On Monday the Foreign Intelligence Court of Review agreed with Attorney General John Ashcroft that the law permits much more cooperation between the FBI and Justice Department prosecutors in ordering wiretaps of terror suspects. Somehow we thought this is exactly what everyone wanted, since "intelligence sharing" has been widely cited as one of the government's failures before 9/11. Bipartisan majorities in Congress passed the USA Patriot Act to allow just that.
But to hear the reaction to Monday's ruling, you'd think the KGB has been unleashed on Main Street. Ann Beeson of the ACLU says the judgment creates a "rubber stamp" for "intrusive surveillance warrants." And Michigan Democrat John Conyers of the House Judiciary Committee declares that "Piece by piece, this Administration is dismantling the basic rights afforded to every American under the Constitution." This is all over the top, even for these folks. FBI agents will not suddenly be able to snoop into American bedrooms. U.S. officials who want a wiretap warrant under the 1978 Foreign Intelligence Surveillance Act will still have to convince a court that there is probable cause to believe the target is an agent of a foreign power or terrorist organization. That standard has not been relaxed in the least, as the Court of Review noted in saying the wiretap practices are consistent with the Fourth Amendment.

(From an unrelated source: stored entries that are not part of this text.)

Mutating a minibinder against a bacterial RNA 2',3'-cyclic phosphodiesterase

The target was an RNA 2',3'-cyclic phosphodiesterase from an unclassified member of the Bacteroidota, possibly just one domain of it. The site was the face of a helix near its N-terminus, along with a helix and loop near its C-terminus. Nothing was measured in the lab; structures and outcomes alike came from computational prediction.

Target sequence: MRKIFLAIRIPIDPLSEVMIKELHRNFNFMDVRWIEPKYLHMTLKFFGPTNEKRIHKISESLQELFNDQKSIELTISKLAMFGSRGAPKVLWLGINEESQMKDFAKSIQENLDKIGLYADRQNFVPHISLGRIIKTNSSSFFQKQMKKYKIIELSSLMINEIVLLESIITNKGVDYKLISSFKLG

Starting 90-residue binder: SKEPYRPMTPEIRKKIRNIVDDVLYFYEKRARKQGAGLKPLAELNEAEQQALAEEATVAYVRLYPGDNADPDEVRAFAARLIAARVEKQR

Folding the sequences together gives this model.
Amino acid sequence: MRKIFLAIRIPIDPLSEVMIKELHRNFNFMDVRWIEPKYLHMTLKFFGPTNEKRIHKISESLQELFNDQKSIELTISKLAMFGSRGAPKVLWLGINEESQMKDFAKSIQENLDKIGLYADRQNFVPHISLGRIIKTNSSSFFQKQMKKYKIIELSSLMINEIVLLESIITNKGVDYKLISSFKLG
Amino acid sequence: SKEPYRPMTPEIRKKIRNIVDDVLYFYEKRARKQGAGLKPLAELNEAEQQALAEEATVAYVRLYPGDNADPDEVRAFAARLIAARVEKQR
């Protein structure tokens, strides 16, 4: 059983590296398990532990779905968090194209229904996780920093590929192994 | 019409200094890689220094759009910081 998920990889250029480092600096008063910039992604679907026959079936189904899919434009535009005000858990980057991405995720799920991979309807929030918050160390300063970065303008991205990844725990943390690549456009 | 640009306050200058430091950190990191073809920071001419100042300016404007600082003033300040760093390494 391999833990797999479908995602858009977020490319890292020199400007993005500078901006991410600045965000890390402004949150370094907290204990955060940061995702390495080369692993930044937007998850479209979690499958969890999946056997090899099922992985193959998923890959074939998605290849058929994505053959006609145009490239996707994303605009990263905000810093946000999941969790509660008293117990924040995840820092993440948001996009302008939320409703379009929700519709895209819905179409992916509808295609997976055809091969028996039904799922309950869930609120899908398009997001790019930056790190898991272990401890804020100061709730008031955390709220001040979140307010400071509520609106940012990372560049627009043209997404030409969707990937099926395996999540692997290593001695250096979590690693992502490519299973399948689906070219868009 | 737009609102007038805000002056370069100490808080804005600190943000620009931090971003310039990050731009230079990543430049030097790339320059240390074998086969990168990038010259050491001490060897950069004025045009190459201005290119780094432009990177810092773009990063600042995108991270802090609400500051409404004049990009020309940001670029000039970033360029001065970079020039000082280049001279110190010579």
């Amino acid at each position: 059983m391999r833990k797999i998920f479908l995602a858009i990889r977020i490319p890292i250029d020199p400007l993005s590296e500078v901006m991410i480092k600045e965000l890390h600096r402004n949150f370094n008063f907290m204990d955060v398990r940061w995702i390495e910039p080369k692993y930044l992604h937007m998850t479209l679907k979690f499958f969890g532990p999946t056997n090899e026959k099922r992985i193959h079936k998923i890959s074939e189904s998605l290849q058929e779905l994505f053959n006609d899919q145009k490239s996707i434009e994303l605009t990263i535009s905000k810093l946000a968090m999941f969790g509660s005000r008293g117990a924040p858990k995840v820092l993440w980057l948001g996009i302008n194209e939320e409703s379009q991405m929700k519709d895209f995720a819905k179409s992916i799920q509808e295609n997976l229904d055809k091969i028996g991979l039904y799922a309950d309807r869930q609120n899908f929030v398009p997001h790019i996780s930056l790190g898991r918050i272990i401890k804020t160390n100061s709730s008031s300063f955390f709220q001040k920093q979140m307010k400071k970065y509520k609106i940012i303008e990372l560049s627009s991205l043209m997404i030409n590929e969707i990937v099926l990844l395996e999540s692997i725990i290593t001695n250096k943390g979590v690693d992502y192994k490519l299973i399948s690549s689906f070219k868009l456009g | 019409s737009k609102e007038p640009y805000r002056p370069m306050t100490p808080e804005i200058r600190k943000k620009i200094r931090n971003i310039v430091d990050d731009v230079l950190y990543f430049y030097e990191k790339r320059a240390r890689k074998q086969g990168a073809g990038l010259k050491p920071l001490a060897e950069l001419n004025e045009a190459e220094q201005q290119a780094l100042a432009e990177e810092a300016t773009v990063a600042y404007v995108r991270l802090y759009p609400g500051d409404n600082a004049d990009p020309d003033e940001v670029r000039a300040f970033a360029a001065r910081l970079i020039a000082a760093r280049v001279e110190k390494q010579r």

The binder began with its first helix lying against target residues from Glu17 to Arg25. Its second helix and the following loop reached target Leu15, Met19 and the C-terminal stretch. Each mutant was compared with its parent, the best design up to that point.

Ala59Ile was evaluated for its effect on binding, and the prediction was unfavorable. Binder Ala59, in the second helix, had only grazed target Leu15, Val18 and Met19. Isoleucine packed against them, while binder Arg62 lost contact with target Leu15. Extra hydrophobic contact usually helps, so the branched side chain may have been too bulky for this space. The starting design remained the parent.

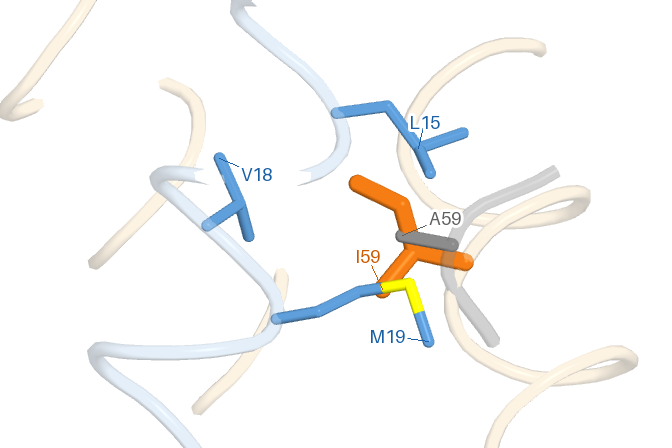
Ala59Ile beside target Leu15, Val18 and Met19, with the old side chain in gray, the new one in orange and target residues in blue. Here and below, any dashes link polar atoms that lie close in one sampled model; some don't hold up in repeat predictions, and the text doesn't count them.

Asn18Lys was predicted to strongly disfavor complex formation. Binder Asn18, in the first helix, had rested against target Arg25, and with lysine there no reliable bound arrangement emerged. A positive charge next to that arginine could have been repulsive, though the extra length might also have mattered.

The real issue is simply the extent to which there can be information sharing between intelligence officials at the FBI and the criminal division at Justice. Under old Justice guidelines -- an overreaction to the wiretapping scandals of the FBI's Hoover era -- a third party had to be present whenever the two met to discuss a case. But that "chaperone" system proved unwieldy, and even before September 11 there were moves afoot to relax those rules.
Then in May the lower FISA court said such a change was not permissible. But on Monday the unanimous three-judge appellate Review Court disagreed, saying not only did the Patriot Act give Justice this right, it existed even under the original FISA statute. Moreover, the Review Court said that creating a "wall" of separation between intelligence and law enforcement officers made no sense because "the definition of an agent of a foreign power ... is grounded on criminal conduct" such as "espionage, sabotage or terrorism."
Along the way, the review panel cited such liberal authorities as Democrats Pat Leahy and Dianne Feinstein about the purpose of the Patriot Act. Senator Feinstein: "The effect of this provision will be to make it easier for law enforcement to obtain a FISA search or surveillance warrant for those cases where the subject of the surveillance is both a potential source of valuable intelligence and the potential target of a criminal investigation."
Exhibit A in proving Ms. Feinstein's point is the case of "20th hijacker" Zacarias Moussaoui. FBI headquarters declined to seek a FISA warrant against him before 9/11 because it didn't think it had a strong enough case. Field agents were aware that terrorists might be looking into flight schools as Moussaoui had done, and they wanted to look at his computer but lacked solid information about his terror connections.
Every free society needs civil-libertarian watchdogs, but the problem with ours after 9/11 is that they've treated even the smallest change in intelligence procedures as the arrival of Big Brother. If they keep it up, no one will believe them when they're finally right.